Provided information:
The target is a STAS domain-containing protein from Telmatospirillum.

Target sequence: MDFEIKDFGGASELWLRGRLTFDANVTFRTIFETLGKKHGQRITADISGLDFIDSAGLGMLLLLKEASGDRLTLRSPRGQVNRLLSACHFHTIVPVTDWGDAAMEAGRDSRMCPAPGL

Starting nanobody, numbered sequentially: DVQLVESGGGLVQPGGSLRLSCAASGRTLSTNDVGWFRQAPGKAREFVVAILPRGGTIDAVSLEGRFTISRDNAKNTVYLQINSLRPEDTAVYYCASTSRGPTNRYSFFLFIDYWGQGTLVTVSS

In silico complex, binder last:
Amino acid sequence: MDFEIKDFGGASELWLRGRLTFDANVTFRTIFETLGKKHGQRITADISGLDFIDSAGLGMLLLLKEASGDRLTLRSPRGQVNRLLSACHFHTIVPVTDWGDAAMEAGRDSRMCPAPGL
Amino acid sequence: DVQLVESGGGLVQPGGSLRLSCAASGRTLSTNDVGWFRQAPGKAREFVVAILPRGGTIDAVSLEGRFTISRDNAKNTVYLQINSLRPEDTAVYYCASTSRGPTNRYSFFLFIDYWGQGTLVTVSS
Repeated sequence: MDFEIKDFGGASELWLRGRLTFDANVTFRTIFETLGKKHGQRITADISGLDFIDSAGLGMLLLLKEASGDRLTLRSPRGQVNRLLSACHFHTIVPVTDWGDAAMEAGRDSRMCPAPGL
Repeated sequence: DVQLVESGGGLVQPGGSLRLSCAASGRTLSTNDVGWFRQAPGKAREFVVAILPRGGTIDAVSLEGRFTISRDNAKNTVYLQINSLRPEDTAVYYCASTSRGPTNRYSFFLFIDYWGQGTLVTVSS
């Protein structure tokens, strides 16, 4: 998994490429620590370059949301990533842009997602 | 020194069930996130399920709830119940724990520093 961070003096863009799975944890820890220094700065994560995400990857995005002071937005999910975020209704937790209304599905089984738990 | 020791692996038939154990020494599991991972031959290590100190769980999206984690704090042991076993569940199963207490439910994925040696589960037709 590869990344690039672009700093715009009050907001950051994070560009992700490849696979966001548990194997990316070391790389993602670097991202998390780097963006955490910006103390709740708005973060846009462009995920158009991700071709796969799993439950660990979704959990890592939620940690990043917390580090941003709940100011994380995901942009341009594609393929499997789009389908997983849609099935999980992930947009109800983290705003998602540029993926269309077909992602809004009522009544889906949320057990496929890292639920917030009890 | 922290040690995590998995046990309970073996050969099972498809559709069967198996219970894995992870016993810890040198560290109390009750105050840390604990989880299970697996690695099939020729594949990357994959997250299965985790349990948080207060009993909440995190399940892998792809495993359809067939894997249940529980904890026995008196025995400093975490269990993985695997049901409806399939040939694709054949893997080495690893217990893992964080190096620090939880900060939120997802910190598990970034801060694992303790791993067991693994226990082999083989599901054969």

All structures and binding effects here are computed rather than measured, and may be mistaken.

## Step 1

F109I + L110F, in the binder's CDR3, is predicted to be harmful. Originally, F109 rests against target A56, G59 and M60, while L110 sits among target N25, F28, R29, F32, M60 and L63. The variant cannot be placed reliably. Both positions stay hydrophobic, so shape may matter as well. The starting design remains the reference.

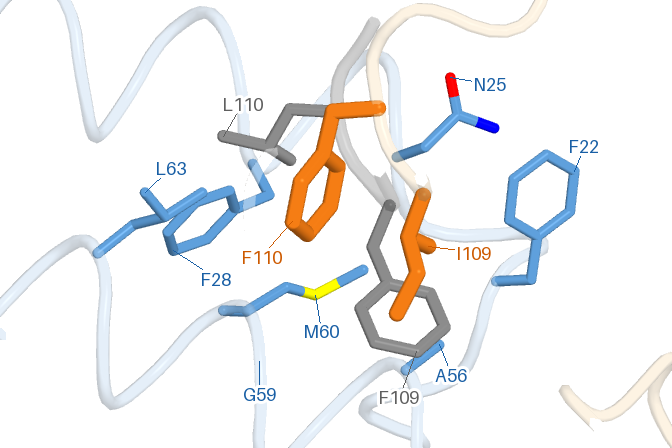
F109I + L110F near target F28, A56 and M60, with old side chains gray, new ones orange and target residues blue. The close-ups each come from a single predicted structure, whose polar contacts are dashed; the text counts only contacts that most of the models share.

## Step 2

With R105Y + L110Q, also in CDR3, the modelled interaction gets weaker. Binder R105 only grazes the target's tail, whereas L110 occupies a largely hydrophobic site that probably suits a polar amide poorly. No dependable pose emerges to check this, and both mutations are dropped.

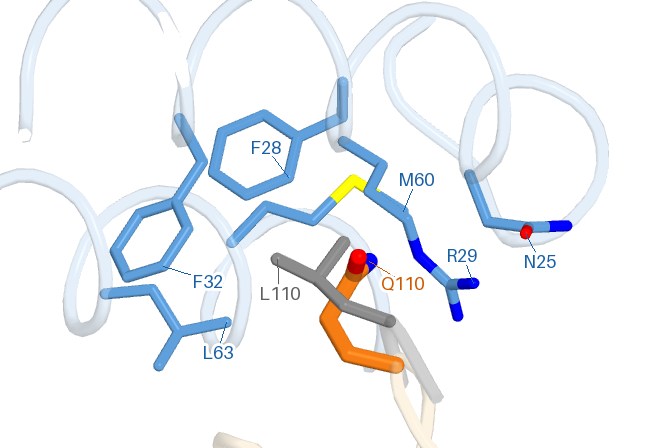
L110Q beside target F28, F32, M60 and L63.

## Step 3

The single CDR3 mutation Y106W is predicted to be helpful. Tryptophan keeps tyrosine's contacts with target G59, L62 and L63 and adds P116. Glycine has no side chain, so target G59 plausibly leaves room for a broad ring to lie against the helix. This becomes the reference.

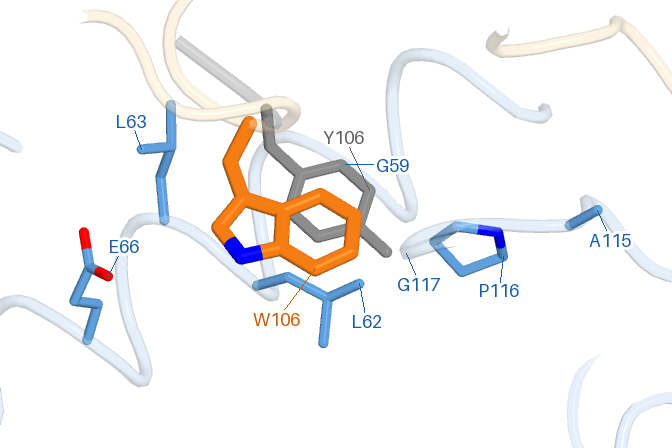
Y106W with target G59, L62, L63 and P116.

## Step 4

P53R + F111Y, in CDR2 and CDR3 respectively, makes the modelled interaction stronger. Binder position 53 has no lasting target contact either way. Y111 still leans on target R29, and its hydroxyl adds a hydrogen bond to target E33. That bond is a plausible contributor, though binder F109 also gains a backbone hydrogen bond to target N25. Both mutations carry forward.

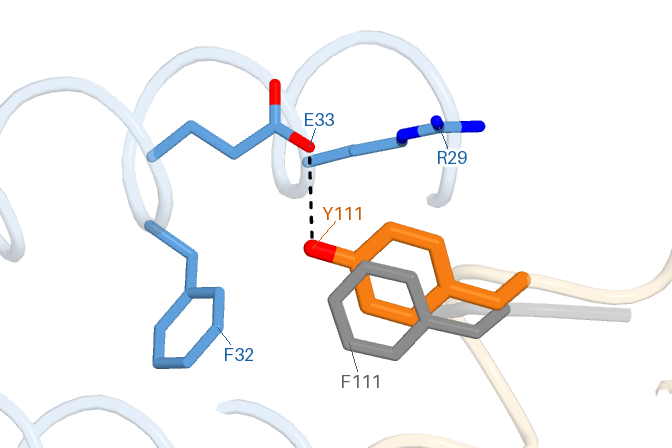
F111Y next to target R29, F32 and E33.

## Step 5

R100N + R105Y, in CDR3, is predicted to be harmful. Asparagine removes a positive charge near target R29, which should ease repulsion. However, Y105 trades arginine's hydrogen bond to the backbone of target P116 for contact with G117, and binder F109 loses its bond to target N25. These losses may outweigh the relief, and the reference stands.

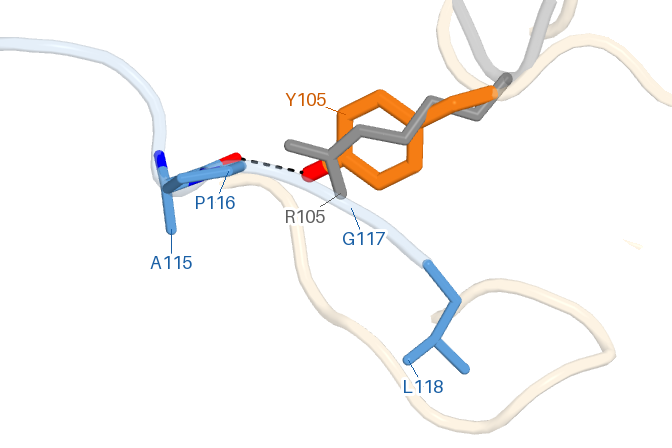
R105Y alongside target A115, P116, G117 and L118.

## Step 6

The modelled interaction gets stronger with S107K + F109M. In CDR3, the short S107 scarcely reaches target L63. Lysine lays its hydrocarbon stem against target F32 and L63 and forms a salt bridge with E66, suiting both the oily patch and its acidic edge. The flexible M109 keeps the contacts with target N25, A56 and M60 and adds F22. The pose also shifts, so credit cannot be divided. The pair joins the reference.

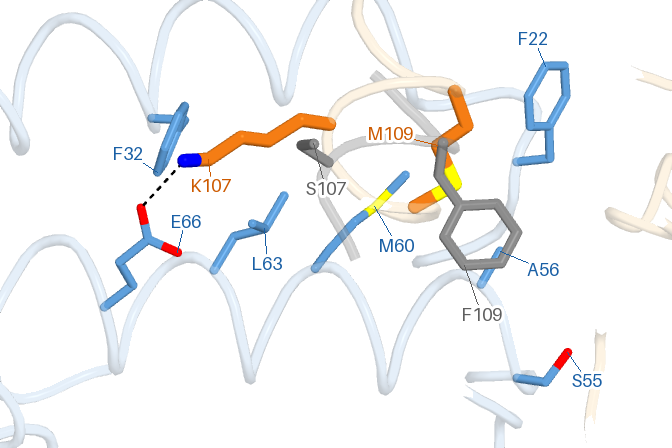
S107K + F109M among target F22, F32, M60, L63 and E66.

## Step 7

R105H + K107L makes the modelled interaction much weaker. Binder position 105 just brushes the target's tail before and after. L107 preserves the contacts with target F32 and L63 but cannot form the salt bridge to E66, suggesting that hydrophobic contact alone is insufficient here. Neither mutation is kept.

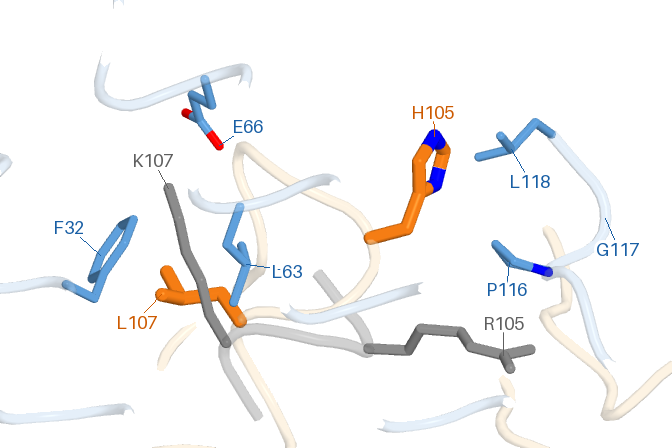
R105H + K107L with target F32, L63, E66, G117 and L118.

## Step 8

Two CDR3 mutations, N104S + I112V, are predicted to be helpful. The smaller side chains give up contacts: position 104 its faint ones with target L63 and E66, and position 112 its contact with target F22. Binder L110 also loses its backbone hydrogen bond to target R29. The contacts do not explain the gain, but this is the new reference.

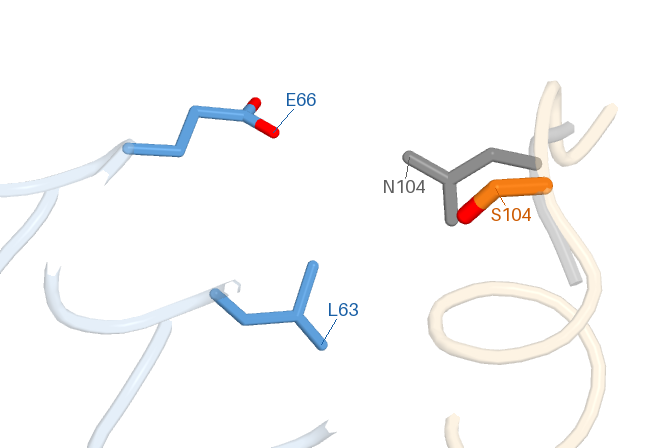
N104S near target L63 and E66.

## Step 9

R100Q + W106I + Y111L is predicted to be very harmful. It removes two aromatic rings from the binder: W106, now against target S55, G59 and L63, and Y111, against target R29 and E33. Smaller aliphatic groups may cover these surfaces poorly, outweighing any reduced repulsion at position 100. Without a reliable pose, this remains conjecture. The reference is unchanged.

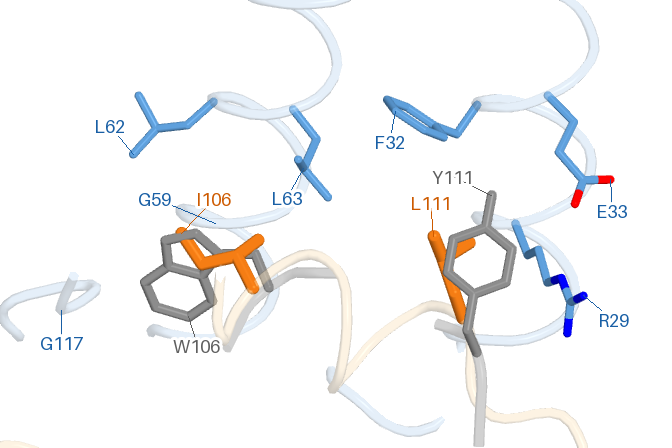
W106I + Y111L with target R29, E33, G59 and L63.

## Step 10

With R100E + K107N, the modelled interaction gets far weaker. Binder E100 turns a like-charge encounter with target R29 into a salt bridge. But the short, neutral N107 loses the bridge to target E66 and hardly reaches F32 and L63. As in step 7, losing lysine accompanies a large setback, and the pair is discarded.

Instructions to follow: Set down the full listing above with its wording unchanged. Leave out its images.

Response to the exercise:
The target is a STAS domain-containing protein from Telmatospirillum.

Target sequence: MDFEIKDFGGASELWLRGRLTFDANVTFRTIFETLGKKHGQRITADISGLDFIDSAGLGMLLLLKEASGDRLTLRSPRGQVNRLLSACHFHTIVPVTDWGDAAMEAGRDSRMCPAPGL

Starting nanobody, numbered sequentially: DVQLVESGGGLVQPGGSLRLSCAASGRTLSTNDVGWFRQAPGKAREFVVAILPRGGTIDAVSLEGRFTISRDNAKNTVYLQINSLRPEDTAVYYCASTSRGPTNRYSFFLFIDYWGQGTLVTVSS

In silico complex, binder last:
Amino acid sequence: MDFEIKDFGGASELWLRGRLTFDANVTFRTIFETLGKKHGQRITADISGLDFIDSAGLGMLLLLKEASGDRLTLRSPRGQVNRLLSACHFHTIVPVTDWGDAAMEAGRDSRMCPAPGL
Amino acid sequence: DVQLVESGGGLVQPGGSLRLSCAASGRTLSTNDVGWFRQAPGKAREFVVAILPRGGTIDAVSLEGRFTISRDNAKNTVYLQINSLRPEDTAVYYCASTSRGPTNRYSFFLFIDYWGQGTLVTVSS
Repeated sequence: MDFEIKDFGGASELWLRGRLTFDANVTFRTIFETLGKKHGQRITADISGLDFIDSAGLGMLLLLKEASGDRLTLRSPRGQVNRLLSACHFHTIVPVTDWGDAAMEAGRDSRMCPAPGL
Repeated sequence: DVQLVESGGGLVQPGGSLRLSCAASGRTLSTNDVGWFRQAPGKAREFVVAILPRGGTIDAVSLEGRFTISRDNAKNTVYLQINSLRPEDTAVYYCASTSRGPTNRYSFFLFIDYWGQGTLVTVSS
């Protein structure tokens, strides 16, 4: 998994490429620590370059949301990533842009997602 | 020194069930996130399920709830119940724990520093 961070003096863009799975944890820890220094700065994560995400990857995005002071937005999910975020209704937790209304599905089984738990 | 020791692996038939154990020494599991991972031959290590100190769980999206984690704090042991076993569940199963207490439910994925040696589960037709 590869990344690039672009700093715009009050907001950051994070560009992700490849696979966001548990194997990316070391790389993602670097991202998390780097963006955490910006103390709740708005973060846009462009995920158009991700071709796969799993439950660990979704959990890592939620940690990043917390580090941003709940100011994380995901942009341009594609393929499997789009389908997983849609099935999980992930947009109800983290705003998602540029993926269309077909992602809004009522009544889906949320057990496929890292639920917030009890 | 922290040690995590998995046990309970073996050969099972498809559709069967198996219970894995992870016993810890040198560290109390009750105050840390604990989880299970697996690695099939020729594949990357994959997250299965985790349990948080207060009993909440995190399940892998792809495993359809067939894997249940529980904890026995008196025995400093975490269990993985695997049901409806399939040939694709054949893997080495690893217990893992964080190096620090939880900060939120997802910190598990970034801060694992303790791993067991693994226990082999083989599901054969």

All structures and binding effects here are computed rather than measured, and may be mistaken.

## Step 1

F109I + L110F, in the binder's CDR3, is predicted to be harmful. Originally, F109 rests against target A56, G59 and M60, while L110 sits among target N25, F28, R29, F32, M60 and L63. The variant cannot be placed reliably. Both positions stay hydrophobic, so shape may matter as well. The starting design remains the reference.

F109I + L110F near target F28, A56 and M60, with old side chains gray, new ones orange and target residues blue. The close-ups each come from a single predicted structure, whose polar contacts are dashed; the text counts only contacts that most of the models share.

## Step 2

With R105Y + L110Q, also in CDR3, the modelled interaction gets weaker. Binder R105 only grazes the target's tail, whereas L110 occupies a largely hydrophobic site that probably suits a polar amide poorly. No dependable pose emerges to check this, and both mutations are dropped.

L110Q beside target F28, F32, M60 and L63.

## Step 3

The single CDR3 mutation Y106W is predicted to be helpful. Tryptophan keeps tyrosine's contacts with target G59, L62 and L63 and adds P116. Glycine has no side chain, so target G59 plausibly leaves room for a broad ring to lie against the helix. This becomes the reference.

Y106W with target G59, L62, L63 and P116.

## Step 4

P53R + F111Y, in CDR2 and CDR3 respectively, makes the modelled interaction stronger. Binder position 53 has no lasting target contact either way. Y111 still leans on target R29, and its hydroxyl adds a hydrogen bond to target E33. That bond is a plausible contributor, though binder F109 also gains a backbone hydrogen bond to target N25. Both mutations carry forward.

F111Y next to target R29, F32 and E33.

## Step 5

R100N + R105Y, in CDR3, is predicted to be harmful. Asparagine removes a positive charge near target R29, which should ease repulsion. However, Y105 trades arginine's hydrogen bond to the backbone of target P116 for contact with G117, and binder F109 loses its bond to target N25. These losses may outweigh the relief, and the reference stands.

R105Y alongside target A115, P116, G117 and L118.

## Step 6

The modelled interaction gets stronger with S107K + F109M. In CDR3, the short S107 scarcely reaches target L63. Lysine lays its hydrocarbon stem against target F32 and L63 and forms a salt bridge with E66, suiting both the oily patch and its acidic edge. The flexible M109 keeps the contacts with target N25, A56 and M60 and adds F22. The pose also shifts, so credit cannot be divided. The pair joins the reference.

S107K + F109M among target F22, F32, M60, L63 and E66.

## Step 7

R105H + K107L makes the modelled interaction much weaker. Binder position 105 just brushes the target's tail before and after. L107 preserves the contacts with target F32 and L63 but cannot form the salt bridge to E66, suggesting that hydrophobic contact alone is insufficient here. Neither mutation is kept.

R105H + K107L with target F32, L63, E66, G117 and L118.

## Step 8

Two CDR3 mutations, N104S + I112V, are predicted to be helpful. The smaller side chains give up contacts: position 104 its faint ones with target L63 and E66, and position 112 its contact with target F22. Binder L110 also loses its backbone hydrogen bond to target R29. The contacts do not explain the gain, but this is the new reference.

N104S near target L63 and E66.

## Step 9

R100Q + W106I + Y111L is predicted to be very harmful. It removes two aromatic rings from the binder: W106, now against target S55, G59 and L63, and Y111, against target R29 and E33. Smaller aliphatic groups may cover these surfaces poorly, outweighing any reduced repulsion at position 100. Without a reliable pose, this remains conjecture. The reference is unchanged.

W106I + Y111L with target R29, E33, G59 and L63.

## Step 10

With R100E + K107N, the modelled interaction gets far weaker. Binder E100 turns a like-charge encounter with target R29 into a salt bridge. But the short, neutral N107 loses the bridge to target E66 and hardly reaches F32 and L63. As in step 7, losing lysine accompanies a large setback, and the pair is discarded.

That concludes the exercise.